> **Activity**: Quote these lines exactly: the one that holds "Round 3 makes" and every line after it to the end of the material below. Skip pictures.

----- Data provided

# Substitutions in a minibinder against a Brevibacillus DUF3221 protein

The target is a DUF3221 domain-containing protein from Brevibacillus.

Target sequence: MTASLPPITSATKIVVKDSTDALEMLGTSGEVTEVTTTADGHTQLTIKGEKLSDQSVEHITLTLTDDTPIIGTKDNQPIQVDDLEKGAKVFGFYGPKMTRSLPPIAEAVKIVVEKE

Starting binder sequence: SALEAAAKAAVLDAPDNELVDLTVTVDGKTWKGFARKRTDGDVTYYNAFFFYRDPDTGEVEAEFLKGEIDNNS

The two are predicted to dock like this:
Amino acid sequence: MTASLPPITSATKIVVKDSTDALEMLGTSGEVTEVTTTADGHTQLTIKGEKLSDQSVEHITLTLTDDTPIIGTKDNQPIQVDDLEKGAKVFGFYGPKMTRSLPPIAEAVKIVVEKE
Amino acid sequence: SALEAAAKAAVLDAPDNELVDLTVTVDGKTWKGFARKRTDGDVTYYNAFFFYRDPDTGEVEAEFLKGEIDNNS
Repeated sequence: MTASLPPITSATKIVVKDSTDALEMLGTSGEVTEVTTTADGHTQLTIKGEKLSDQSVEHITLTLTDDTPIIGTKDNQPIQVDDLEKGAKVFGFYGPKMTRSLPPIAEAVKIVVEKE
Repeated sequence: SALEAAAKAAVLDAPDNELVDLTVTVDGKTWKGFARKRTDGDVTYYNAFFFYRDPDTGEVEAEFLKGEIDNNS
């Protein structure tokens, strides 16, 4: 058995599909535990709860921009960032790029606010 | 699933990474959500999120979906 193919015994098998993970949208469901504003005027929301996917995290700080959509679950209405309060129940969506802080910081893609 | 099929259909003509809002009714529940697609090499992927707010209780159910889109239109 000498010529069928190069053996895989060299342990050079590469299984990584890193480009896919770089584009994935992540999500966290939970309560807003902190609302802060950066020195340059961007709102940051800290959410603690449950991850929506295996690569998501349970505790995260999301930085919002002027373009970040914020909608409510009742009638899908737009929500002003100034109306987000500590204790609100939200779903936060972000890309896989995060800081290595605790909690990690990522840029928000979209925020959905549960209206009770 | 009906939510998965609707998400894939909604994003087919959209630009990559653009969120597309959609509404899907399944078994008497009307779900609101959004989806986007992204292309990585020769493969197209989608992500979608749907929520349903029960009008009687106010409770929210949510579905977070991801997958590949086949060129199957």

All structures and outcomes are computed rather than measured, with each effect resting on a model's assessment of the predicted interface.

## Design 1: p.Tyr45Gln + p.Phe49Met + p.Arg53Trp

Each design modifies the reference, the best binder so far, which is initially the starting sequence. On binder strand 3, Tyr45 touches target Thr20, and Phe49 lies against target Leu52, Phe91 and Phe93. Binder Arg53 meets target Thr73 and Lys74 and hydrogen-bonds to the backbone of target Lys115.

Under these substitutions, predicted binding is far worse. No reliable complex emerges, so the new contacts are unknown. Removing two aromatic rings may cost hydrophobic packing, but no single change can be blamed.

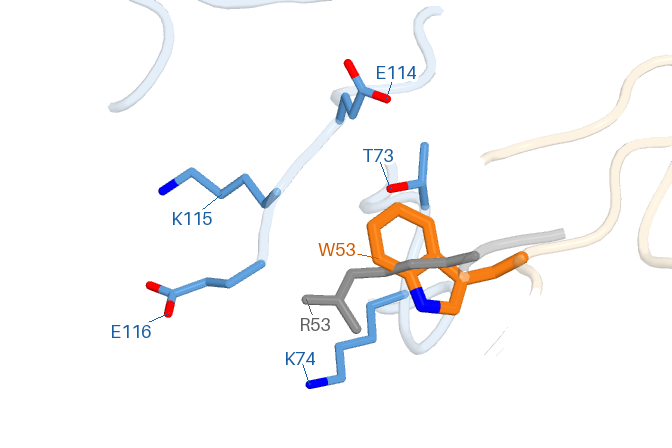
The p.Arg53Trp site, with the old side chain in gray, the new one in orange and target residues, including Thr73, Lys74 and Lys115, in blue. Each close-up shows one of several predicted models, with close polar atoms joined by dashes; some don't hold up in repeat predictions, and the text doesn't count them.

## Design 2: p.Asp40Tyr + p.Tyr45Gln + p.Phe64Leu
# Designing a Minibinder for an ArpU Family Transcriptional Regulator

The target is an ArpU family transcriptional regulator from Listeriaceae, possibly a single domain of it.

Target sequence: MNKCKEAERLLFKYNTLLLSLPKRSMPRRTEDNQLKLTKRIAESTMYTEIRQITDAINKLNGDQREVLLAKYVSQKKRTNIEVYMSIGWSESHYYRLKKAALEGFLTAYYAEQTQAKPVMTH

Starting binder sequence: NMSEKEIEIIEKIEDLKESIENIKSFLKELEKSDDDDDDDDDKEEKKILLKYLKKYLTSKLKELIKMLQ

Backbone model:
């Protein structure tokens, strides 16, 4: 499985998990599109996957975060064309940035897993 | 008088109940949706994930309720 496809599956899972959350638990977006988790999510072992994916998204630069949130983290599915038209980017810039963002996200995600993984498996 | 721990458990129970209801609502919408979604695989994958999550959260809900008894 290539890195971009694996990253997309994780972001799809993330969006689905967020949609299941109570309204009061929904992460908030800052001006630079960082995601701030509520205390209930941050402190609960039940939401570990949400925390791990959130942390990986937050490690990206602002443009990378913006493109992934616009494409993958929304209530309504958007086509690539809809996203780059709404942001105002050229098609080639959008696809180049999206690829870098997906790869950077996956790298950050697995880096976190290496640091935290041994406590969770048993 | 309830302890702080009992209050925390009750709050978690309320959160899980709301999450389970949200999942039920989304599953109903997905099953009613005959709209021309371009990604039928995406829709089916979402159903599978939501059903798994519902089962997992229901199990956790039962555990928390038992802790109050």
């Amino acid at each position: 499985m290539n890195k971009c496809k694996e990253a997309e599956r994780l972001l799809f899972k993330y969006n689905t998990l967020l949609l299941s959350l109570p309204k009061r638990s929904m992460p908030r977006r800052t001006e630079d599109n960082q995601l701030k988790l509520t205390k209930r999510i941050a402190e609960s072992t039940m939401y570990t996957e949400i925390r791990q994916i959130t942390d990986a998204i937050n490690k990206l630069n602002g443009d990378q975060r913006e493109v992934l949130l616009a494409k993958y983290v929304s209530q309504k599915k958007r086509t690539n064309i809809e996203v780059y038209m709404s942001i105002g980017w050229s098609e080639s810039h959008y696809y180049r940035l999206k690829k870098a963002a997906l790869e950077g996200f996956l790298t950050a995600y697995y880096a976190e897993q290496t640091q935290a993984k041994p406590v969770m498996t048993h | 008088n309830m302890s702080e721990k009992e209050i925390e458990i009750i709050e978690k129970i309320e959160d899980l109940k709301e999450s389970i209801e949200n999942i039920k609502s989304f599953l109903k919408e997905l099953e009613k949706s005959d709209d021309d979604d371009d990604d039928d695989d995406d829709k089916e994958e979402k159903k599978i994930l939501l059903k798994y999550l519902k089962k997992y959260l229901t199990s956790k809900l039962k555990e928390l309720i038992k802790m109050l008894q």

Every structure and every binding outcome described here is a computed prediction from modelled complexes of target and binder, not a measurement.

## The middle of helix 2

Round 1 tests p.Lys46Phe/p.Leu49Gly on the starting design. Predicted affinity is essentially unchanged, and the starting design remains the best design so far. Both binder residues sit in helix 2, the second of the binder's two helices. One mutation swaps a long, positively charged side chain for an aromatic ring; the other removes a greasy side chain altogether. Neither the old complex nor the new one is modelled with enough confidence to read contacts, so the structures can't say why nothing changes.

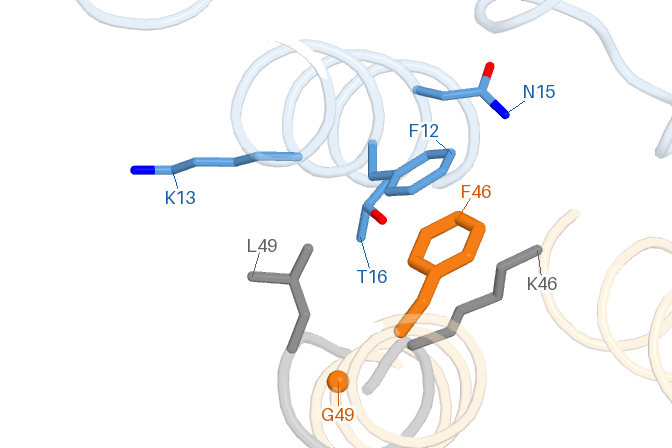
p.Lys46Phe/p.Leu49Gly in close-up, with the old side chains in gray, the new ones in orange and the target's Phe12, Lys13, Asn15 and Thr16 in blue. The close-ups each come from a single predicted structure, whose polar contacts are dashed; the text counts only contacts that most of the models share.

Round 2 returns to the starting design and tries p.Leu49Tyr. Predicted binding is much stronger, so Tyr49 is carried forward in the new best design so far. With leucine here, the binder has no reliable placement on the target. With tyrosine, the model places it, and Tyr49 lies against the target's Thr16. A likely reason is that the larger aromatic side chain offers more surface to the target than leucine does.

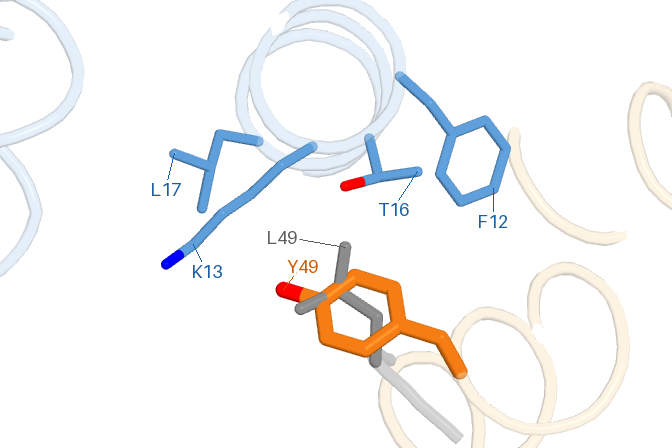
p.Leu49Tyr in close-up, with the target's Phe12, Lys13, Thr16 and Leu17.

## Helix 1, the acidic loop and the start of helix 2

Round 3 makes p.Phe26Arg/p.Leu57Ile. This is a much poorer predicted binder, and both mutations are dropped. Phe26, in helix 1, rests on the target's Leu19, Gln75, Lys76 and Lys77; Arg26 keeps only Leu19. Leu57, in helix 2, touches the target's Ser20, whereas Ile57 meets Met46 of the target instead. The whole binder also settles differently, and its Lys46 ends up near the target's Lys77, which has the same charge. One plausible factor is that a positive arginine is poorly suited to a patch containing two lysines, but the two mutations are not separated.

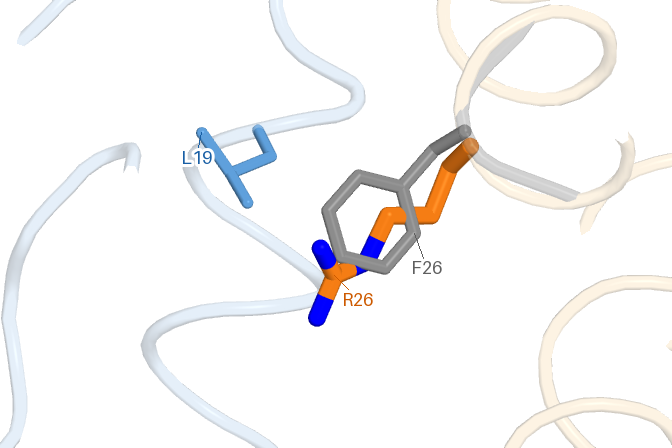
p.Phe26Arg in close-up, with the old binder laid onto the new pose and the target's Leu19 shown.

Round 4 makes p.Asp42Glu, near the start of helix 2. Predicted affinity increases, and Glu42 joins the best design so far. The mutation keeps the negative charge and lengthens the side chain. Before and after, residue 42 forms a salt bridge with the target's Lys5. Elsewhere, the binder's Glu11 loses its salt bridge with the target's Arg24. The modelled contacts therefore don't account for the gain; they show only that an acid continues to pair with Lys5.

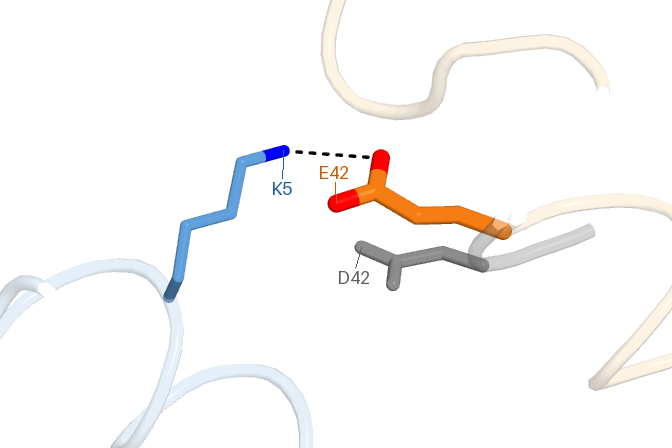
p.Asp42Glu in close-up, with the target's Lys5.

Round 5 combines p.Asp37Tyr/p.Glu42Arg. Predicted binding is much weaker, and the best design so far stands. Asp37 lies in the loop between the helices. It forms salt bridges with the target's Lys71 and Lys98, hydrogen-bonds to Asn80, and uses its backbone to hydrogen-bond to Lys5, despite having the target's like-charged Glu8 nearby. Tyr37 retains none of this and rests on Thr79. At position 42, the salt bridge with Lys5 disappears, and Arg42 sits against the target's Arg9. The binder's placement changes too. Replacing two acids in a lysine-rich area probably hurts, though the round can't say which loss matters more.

----------

> **Written solution**:
Round 3 makes p.Phe26Arg/p.Leu57Ile. This is a much poorer predicted binder, and both mutations are dropped. Phe26, in helix 1, rests on the target's Leu19, Gln75, Lys76 and Lys77; Arg26 keeps only Leu19. Leu57, in helix 2, touches the target's Ser20, whereas Ile57 meets Met46 of the target instead. The whole binder also settles differently, and its Lys46 ends up near the target's Lys77, which has the same charge. One plausible factor is that a positive arginine is poorly suited to a patch containing two lysines, but the two mutations are not separated.

p.Phe26Arg in close-up, with the old binder laid onto the new pose and the target's Leu19 shown.

Round 4 makes p.Asp42Glu, near the start of helix 2. Predicted affinity increases, and Glu42 joins the best design so far. The mutation keeps the negative charge and lengthens the side chain. Before and after, residue 42 forms a salt bridge with the target's Lys5. Elsewhere, the binder's Glu11 loses its salt bridge with the target's Arg24. The modelled contacts therefore don't account for the gain; they show only that an acid continues to pair with Lys5.

p.Asp42Glu in close-up, with the target's Lys5.

Round 5 combines p.Asp37Tyr/p.Glu42Arg. Predicted binding is much weaker, and the best design so far stands. Asp37 lies in the loop between the helices. It forms salt bridges with the target's Lys71 and Lys98, hydrogen-bonds to Asn80, and uses its backbone to hydrogen-bond to Lys5, despite having the target's like-charged Glu8 nearby. Tyr37 retains none of this and rests on Thr79. At position 42, the salt bridge with Lys5 disappears, and Arg42 sits against the target's Arg9. The binder's placement changes too. Replacing two acids in a lysine-rich area probably hurts, though the round can't say which loss matters more.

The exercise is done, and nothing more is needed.